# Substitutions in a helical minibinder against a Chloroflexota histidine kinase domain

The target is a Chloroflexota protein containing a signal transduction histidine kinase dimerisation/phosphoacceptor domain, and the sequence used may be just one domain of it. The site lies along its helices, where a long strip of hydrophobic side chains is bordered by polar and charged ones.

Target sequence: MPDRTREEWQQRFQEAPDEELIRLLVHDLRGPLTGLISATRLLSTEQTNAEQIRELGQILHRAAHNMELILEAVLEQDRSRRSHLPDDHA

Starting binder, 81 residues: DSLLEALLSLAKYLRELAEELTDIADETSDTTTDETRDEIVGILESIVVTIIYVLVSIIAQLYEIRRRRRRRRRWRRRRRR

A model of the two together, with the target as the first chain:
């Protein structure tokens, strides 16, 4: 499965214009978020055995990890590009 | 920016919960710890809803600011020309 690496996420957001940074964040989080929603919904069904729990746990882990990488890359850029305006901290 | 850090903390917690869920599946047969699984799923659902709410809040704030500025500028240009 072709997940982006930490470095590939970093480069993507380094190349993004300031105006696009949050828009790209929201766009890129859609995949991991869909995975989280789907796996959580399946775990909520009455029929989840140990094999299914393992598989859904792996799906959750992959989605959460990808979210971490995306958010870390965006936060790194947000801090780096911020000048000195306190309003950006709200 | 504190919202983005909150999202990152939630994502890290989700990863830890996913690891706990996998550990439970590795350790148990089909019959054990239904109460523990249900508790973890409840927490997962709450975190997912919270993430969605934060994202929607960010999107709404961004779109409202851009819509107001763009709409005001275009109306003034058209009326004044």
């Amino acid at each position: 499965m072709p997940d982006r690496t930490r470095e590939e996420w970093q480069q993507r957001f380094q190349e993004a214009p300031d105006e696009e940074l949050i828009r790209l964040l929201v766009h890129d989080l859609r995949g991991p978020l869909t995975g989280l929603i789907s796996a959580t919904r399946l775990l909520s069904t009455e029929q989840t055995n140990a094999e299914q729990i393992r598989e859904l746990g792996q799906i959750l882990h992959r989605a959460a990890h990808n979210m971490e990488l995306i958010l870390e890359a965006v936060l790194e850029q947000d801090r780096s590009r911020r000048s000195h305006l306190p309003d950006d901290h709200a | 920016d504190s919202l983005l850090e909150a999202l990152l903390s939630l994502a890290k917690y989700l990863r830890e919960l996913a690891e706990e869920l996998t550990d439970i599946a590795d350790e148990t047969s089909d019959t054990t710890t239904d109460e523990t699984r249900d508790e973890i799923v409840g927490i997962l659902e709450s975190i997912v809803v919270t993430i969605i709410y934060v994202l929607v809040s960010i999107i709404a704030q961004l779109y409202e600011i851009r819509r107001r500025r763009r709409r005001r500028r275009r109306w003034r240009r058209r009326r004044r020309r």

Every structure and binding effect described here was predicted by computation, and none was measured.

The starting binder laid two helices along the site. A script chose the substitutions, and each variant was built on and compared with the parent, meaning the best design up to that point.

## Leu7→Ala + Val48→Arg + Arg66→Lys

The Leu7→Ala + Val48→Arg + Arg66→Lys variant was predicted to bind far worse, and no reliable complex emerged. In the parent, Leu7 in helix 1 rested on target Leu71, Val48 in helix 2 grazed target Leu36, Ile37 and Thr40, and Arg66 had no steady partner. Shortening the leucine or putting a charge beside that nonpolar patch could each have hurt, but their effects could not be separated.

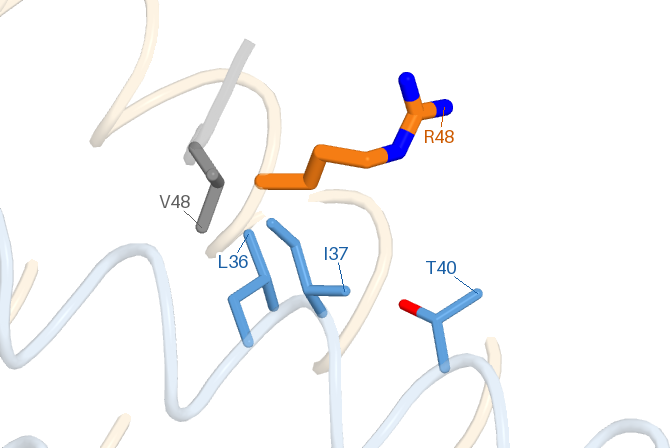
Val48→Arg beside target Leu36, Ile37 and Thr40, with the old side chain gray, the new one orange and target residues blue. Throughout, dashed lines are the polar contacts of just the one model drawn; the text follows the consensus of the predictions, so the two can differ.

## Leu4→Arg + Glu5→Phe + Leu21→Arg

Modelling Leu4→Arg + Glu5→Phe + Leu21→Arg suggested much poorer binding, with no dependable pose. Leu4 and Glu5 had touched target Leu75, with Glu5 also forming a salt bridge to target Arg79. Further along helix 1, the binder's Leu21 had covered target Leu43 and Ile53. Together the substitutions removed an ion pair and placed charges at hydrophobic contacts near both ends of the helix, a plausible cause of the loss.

——

### ACTION ITEM:
Report each line in the data above that holds the word "contacts" by copying it.

### SOLUTION:
Val48→Arg beside target Leu36, Ile37 and Thr40, with the old side chain gray, the new one orange and target residues blue. Throughout, dashed lines are the polar contacts of just the one model drawn; the text follows the consensus of the predictions, so the two can differ.
Modelling Leu4→Arg + Glu5→Phe + Leu21→Arg suggested much poorer binding, with no dependable pose. Leu4 and Glu5 had touched target Leu75, with Glu5 also forming a salt bridge to target Arg79. Further along helix 1, the binder's Leu21 had covered target Leu43 and Ile53. Together the substitutions removed an ion pair and placed charges at hydrophobic contacts near both ends of the helix, a plausible cause of the loss.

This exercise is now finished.